Closer to Bobby than she ever would have dreamed.
* * *
Of course, she told Bobby none of this.
She simply said,
“I faked my own death so that I could find you. But it’s me. It’s your Julie.”
“You’re not my Julie,” Bobby said. “You know a little about my life, and you are trying to confuse me. It’s not going to work.”
“Goddamn it, it’s me, Bobby. Your sweetheart of the Song Tra Bong. You used to make fun of me for liking Prince. I still know the combination to your dorm room. Want to hear it?”
Bobby paused before replying, finger hovering on the button.

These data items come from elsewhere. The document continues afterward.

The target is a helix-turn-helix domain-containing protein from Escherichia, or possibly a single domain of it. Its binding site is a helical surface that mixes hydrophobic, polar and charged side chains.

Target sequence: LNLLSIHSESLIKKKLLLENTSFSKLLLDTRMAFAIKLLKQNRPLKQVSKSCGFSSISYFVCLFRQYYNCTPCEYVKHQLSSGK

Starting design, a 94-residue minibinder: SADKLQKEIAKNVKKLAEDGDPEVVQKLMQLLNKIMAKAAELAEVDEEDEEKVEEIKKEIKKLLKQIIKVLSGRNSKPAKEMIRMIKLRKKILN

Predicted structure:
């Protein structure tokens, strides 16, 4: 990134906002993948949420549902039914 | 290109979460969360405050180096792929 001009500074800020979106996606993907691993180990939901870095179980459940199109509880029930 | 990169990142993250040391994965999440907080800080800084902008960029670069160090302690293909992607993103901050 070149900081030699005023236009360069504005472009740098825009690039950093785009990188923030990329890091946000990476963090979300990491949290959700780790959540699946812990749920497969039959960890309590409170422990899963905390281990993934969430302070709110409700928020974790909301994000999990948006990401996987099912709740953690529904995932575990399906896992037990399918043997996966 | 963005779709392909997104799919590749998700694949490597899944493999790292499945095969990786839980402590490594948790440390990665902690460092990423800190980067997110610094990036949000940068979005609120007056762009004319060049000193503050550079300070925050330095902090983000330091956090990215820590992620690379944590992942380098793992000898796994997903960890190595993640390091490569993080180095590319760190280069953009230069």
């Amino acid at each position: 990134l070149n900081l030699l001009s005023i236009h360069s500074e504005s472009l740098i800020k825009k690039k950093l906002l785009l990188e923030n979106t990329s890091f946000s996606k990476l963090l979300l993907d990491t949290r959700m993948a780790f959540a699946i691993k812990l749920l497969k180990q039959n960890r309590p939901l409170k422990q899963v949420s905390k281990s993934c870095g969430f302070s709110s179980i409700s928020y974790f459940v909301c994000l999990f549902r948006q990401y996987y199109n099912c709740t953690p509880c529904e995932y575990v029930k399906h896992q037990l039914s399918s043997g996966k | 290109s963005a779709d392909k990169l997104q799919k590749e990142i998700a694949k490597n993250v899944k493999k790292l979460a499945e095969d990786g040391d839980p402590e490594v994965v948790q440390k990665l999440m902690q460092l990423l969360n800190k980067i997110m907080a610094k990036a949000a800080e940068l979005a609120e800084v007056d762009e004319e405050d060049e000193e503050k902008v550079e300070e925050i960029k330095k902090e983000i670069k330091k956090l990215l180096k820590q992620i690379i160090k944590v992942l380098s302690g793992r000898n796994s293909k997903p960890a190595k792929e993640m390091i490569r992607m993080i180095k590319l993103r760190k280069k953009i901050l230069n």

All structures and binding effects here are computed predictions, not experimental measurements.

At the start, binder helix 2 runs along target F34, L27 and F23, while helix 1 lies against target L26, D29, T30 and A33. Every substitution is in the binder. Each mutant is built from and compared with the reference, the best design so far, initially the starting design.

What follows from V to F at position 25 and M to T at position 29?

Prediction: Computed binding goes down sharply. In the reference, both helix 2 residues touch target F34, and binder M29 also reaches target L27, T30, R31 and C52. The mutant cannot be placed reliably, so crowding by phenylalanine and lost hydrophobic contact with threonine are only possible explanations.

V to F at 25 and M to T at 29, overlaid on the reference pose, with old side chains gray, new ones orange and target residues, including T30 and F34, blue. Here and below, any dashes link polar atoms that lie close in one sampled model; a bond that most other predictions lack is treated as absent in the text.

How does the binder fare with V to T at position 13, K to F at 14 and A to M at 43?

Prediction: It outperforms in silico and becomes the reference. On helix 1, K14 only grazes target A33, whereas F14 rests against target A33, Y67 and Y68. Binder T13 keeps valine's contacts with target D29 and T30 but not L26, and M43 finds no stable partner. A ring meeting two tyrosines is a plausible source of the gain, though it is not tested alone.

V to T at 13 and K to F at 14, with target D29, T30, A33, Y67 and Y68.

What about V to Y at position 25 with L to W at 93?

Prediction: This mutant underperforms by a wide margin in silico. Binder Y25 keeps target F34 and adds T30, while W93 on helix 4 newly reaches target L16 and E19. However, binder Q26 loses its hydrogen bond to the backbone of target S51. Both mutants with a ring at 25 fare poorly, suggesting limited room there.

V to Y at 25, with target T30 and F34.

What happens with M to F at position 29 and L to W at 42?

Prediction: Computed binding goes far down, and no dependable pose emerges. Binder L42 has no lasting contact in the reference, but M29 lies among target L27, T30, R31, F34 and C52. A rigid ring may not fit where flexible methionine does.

“It’s twenty-four, three, fifteen, Bobby. Do you remember when you first gave me that combination, told me Pags was going away for the weekend?”
Hardie watched from the ground, where he was still twitching slightly, imagining that little tendrils of black smoke were curling off his body. The underside of Zero’s gurney was full of wires and tricks. The pee tubes and all that medical stuff was a ruse; down here Bobby Whoever was at the center of this facility’s communications hub. Then he saw the grooves on the metal floor, directly beneath the gurney. It took Hardie a minute to realize what he was looking at it. But when he did, hope flooded his heart for the first time since he’d been banished to this place.

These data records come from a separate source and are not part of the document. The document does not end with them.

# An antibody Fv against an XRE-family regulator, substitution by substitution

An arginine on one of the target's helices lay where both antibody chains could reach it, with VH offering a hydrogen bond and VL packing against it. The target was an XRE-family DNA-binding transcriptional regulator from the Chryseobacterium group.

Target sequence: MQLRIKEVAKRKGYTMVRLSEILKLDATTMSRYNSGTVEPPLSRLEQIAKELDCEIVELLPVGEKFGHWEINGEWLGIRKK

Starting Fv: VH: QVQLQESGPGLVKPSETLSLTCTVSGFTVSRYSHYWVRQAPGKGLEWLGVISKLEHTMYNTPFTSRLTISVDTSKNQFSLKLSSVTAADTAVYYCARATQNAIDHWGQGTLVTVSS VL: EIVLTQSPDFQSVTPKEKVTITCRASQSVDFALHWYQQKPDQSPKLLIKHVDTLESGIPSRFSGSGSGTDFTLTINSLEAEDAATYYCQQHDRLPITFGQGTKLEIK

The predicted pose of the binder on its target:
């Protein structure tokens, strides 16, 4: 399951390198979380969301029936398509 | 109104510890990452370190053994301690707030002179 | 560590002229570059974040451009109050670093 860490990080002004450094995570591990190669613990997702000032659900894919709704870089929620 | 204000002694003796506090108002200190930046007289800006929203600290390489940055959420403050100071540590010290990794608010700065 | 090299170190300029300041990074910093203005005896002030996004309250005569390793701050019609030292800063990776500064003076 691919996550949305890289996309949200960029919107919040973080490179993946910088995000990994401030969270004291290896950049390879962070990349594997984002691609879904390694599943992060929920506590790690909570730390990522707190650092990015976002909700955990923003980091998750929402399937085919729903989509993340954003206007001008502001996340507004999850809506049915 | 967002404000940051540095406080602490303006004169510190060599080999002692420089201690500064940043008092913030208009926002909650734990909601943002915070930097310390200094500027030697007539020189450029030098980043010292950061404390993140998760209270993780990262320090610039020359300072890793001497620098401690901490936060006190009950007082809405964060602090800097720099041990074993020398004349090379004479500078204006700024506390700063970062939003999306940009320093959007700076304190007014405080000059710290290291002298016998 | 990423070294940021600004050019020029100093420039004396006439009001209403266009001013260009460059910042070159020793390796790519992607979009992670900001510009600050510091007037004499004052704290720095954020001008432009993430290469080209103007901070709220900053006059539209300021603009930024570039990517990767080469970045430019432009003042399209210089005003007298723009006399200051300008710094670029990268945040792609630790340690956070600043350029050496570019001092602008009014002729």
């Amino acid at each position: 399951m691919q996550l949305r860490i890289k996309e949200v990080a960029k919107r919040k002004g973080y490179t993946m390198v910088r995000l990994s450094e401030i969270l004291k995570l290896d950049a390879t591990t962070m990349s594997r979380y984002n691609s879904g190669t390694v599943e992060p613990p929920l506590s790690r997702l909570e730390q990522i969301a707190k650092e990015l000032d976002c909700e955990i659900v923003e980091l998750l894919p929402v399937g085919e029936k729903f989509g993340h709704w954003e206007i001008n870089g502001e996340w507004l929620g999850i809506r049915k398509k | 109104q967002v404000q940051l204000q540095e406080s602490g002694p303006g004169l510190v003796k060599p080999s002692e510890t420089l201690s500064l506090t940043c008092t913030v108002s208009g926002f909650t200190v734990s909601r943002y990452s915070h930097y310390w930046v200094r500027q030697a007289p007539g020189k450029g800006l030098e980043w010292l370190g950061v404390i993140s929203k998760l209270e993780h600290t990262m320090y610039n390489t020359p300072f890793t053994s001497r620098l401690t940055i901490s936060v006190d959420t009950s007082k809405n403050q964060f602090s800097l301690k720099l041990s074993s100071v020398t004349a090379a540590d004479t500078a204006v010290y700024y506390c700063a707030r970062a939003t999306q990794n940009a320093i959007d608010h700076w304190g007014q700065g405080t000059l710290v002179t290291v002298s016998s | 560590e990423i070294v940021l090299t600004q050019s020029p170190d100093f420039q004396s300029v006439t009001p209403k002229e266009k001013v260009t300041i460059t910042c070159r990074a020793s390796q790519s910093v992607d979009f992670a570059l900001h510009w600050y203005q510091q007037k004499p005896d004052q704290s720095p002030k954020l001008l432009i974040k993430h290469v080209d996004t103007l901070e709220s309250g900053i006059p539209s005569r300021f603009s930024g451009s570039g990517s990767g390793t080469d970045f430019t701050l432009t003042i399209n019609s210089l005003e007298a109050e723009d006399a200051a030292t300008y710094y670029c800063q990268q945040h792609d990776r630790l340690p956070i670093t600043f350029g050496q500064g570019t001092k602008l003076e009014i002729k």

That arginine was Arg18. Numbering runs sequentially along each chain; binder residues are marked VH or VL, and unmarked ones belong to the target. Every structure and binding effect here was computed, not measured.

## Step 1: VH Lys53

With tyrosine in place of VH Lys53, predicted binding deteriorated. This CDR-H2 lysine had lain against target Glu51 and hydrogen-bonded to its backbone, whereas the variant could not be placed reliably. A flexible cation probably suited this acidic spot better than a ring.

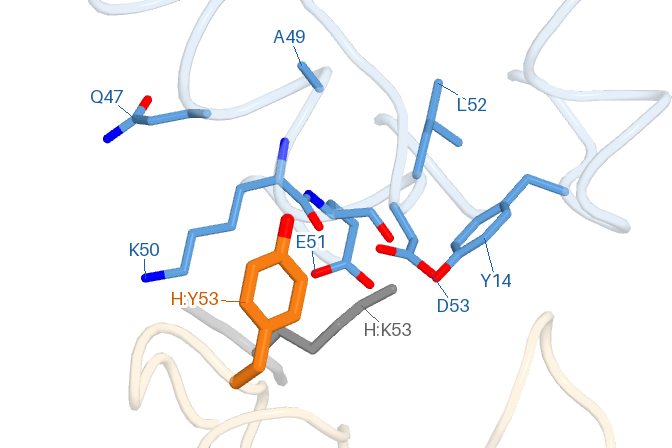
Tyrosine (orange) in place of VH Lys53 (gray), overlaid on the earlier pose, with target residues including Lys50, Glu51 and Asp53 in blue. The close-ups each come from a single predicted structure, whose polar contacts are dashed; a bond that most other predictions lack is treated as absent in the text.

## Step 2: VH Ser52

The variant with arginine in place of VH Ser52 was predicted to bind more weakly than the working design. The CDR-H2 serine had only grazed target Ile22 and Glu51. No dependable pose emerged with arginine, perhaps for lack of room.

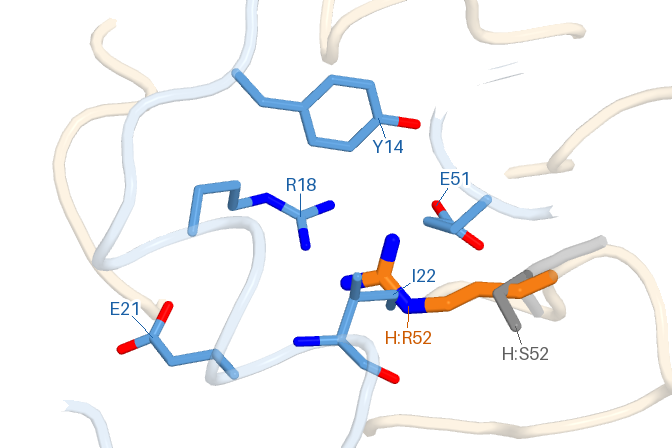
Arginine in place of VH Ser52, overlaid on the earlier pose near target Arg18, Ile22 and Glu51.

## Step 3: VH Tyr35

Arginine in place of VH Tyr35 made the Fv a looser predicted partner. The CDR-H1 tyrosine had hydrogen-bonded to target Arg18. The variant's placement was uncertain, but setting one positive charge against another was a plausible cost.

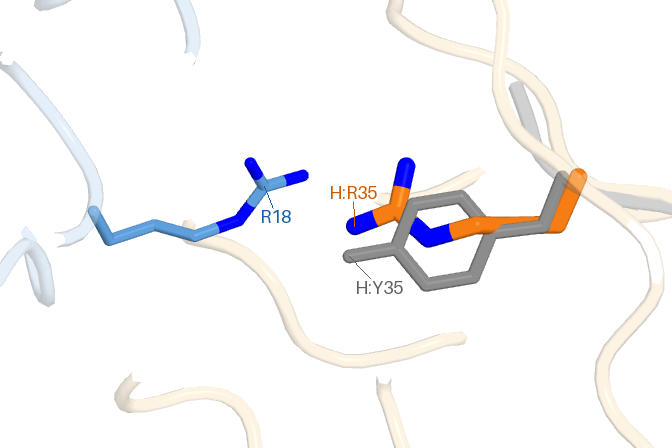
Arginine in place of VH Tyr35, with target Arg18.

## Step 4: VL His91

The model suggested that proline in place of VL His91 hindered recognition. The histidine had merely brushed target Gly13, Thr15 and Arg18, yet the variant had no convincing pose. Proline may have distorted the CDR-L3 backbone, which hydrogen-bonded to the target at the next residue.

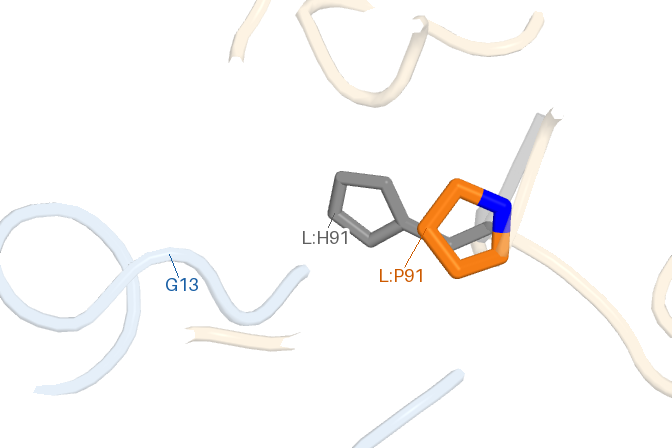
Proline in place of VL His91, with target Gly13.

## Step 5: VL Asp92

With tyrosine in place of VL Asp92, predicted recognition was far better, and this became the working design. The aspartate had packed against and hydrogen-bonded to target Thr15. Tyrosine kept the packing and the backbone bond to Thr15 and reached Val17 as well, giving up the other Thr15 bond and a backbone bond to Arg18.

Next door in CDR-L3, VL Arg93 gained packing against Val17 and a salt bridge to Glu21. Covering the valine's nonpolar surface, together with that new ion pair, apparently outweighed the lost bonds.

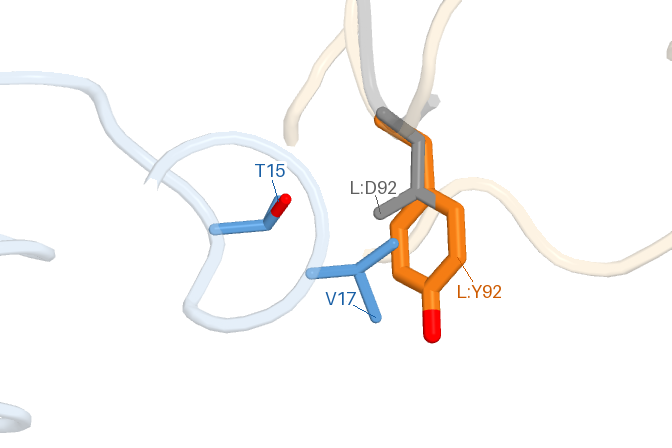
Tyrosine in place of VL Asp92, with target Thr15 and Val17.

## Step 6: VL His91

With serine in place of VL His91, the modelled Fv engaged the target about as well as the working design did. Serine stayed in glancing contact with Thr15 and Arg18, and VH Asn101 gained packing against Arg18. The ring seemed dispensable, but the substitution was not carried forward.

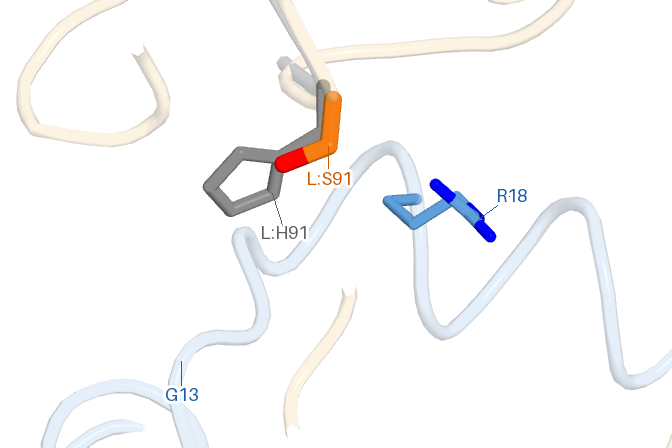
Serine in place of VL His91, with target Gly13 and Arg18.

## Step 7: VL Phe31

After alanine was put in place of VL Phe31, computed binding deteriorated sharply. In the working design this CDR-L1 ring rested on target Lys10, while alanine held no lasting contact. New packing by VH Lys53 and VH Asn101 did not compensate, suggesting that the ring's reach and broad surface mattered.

“You could have found that information out from any number of sources,” Bobby said. “A simple phone call to a member of the Leland University English department, for instance.”
“It’s me, Bobby. Touch me and you’ll know I’m telling the truth.”
“You’re not Julie. You sound different. Smell different. I would have known. I would have known immediately.”
“I haven’t been Julie Lippman for close to twenty years. I had surgery to change my looks so they wouldn’t know I was alive. So yeah, I am different. Just like you. We both became other people.”
From the floor Hardie braced himself as he saw Eve take a step toward the Prisonmaster. The monster’s button finger twitched, as if waging some internal struggle. To zap, or not to zap. Eve was not afraid. She took another step and pushed her breasts against the Prisonmaster’s chest. This was no accidental touch. Hardie could tell.
So could the Prisonmaster, whose finger dropped away from the button.
“You remember, don’t you?” Eve asked softly.
“No…no, you’re not here. You’re supposed to be in Europe now. With your husband and daughters. Two of them.”
“My what? What are you talking about? I’m not married. I don’t have kids. I’m standing right here in front of you. Listen to my voice, Bobby. Touch me. You used to love to touch me.”
“Julie Lippman is in Prague right now, I know this, because they have eyes everywhere, and they’re making sure she is safe…”
“As far as the world knows, Julie Lippman is dead and buried, just like you. A tragic little footnote. The college sweethearts who died a year apart.”
“You’re lying, Julie is alive, and she’s up in the outside wor—”
“I’m standing right here in front of you!”
“NO, YOU’RE NOT, YOU’RE UP THERE AND YOU’RE SAFE AND THEY’RE LOOKING OUT FOR YOU. THEY TELL ME! THEY TELL ME ALL THE TIME!”
But now Bobby shook his head, quickly, in a trembling, pre-seizure kind of way, as if trying to shake something loose from the inside of his brain.
* * *
That was the arrangement.
Bobby would stay down here and run the secret prison, deal with whomever his employers decided to send his way. Over the years Bobby became quite skilled at manipulating the inmates—and they were all inmates, to be sure, prisoners and guards alike. Including Pags, who had long since lost the mental capacity to be in charge of anything, let alone this facility. Pags was good at following orders, but not much else.